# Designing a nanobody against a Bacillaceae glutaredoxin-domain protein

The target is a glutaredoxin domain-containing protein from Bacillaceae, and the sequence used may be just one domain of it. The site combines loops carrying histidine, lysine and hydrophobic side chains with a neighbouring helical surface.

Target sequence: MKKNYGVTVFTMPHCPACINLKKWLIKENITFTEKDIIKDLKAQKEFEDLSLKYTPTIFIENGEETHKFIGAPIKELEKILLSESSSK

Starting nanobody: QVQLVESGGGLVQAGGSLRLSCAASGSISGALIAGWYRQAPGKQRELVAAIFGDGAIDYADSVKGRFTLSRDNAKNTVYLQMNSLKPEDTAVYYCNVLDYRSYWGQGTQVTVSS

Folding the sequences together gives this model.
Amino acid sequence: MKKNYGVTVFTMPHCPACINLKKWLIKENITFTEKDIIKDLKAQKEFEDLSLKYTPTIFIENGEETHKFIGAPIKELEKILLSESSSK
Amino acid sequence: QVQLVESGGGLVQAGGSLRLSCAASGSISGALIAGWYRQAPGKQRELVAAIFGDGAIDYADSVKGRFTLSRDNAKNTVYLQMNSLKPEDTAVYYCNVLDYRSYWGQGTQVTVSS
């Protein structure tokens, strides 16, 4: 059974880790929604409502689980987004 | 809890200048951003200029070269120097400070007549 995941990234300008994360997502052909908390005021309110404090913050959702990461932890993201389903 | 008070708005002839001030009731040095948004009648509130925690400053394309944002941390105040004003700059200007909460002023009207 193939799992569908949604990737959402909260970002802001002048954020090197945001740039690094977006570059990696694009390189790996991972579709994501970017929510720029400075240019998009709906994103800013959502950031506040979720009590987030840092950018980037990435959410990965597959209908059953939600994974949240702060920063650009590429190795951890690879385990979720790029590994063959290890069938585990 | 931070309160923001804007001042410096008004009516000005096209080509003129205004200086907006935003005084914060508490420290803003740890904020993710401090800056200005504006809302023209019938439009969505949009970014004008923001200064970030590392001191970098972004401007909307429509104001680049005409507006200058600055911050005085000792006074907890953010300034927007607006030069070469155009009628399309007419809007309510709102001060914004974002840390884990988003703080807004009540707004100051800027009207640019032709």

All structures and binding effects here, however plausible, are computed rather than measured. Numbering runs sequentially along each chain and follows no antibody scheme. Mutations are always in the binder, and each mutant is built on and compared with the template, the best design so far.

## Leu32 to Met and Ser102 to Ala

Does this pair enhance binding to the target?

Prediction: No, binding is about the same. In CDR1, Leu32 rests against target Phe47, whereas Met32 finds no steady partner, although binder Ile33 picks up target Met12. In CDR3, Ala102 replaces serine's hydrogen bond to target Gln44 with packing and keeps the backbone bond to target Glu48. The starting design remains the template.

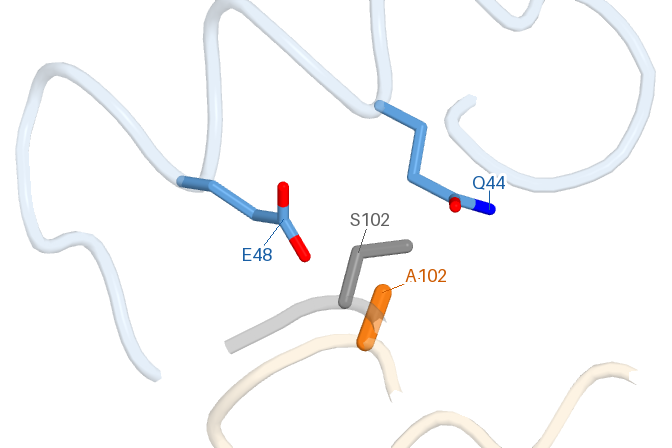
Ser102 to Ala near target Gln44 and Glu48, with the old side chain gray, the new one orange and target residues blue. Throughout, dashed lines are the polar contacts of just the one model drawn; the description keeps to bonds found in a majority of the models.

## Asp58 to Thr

------------------------------------------------------------

### Problem to work on
The answer must be every line from the records above that contains "glutaredoxin".

### Output below
# Designing a nanobody against a Bacillaceae glutaredoxin-domain protein
The target is a glutaredoxin domain-containing protein from Bacillaceae, and the sequence used may be just one domain of it. The site combines loops carrying histidine, lysine and hydrophobic side chains with a neighbouring helical surface.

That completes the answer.